My dear friend, I apologize if my capital letters and personal reference insinuated you were being rude regarding this pretty cool question. 8-) The gold nugget analogy was just meant to stimulate ideas about the scope of factors involved in determining our social-cosmic bearings and I think the last article I posted says it nearly as well as you that we simply don't really know squat, and that it is too early in the game to quantify. I simply think a hobby devoted to finding ET signals and observations would be a pretty bleak unless you stuck to exo-atmosphere study and such, you MIGHT find some pea-green soup.

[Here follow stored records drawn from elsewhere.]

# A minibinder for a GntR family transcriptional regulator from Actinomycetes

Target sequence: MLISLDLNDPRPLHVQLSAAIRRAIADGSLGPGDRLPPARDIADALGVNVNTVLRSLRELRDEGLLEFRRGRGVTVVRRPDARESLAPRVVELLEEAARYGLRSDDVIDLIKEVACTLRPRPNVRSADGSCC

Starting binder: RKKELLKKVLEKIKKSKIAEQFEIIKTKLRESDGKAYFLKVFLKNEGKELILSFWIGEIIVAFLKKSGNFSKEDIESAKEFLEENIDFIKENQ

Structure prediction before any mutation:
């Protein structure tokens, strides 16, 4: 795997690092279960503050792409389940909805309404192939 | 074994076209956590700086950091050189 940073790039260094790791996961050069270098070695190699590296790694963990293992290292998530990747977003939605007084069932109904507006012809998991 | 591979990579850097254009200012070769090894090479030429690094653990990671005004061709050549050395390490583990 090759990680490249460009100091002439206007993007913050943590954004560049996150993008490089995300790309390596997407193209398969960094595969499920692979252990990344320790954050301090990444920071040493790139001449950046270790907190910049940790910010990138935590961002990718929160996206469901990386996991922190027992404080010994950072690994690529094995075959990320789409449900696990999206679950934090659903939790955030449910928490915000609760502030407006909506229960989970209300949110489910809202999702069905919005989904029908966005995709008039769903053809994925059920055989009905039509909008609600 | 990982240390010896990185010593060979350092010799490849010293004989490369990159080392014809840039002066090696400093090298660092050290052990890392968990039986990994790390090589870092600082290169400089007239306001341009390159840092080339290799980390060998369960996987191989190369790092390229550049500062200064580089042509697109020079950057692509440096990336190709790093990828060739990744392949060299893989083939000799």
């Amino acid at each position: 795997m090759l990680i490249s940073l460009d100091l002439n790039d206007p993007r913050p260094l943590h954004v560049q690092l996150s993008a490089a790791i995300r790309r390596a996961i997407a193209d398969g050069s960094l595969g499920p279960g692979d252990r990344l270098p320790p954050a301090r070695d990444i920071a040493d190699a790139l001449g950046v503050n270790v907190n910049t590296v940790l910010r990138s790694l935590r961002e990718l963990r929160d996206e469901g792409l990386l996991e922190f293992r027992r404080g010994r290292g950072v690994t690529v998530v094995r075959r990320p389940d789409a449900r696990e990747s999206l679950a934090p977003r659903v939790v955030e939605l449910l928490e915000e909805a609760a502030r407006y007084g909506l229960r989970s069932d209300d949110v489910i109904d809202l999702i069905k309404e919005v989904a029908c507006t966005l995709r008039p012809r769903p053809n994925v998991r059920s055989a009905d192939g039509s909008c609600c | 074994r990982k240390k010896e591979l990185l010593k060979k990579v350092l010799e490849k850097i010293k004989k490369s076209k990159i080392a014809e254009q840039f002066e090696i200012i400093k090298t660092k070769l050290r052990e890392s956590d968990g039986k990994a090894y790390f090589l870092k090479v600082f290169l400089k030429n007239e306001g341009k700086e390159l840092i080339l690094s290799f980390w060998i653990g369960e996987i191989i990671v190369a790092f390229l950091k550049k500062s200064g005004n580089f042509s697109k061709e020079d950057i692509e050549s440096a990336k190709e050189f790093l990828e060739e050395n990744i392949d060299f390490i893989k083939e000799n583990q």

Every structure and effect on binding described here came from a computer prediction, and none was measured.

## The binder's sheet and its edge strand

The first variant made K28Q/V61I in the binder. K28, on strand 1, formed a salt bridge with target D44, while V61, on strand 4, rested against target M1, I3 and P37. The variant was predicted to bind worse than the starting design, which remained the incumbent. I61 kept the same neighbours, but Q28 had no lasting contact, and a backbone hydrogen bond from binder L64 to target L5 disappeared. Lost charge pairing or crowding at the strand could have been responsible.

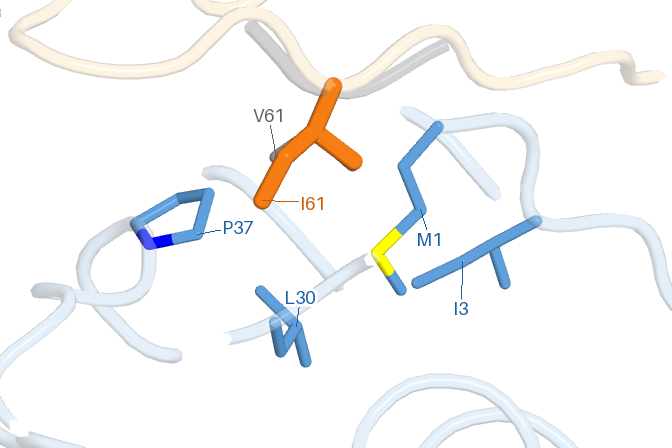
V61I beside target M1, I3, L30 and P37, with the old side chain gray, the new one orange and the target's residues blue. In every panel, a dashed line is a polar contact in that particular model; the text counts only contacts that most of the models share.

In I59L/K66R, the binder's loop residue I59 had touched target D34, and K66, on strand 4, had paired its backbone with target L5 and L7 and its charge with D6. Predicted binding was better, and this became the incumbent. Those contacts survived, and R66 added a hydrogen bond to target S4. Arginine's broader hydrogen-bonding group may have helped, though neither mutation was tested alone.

Knowing what we know, what can we rule out? Knowing what physics allows, what could we expect in the realm of normal things? Can we hear a light bulb 5 light years away? 50, 500, 5000, (5^(n!)!)? Knowing what we know, what could ET know about us? How far back in time do we want to search, because we don't see things as they are now. If intelligence tends to wipe itself out or hides how far away should we be looking based on the age of the universe and the window of time life usually last? Should we just set a telescope on a swivel and throw darts?
    
If someone could come up with a mod for SE showing a bubble of the window in which we might expect to find life in the present time, based on the Drake equation and how life is procedurally generated in the SE code, with each planet tagged in the smaller browser window to the right (F1??), it'd be really appreciated.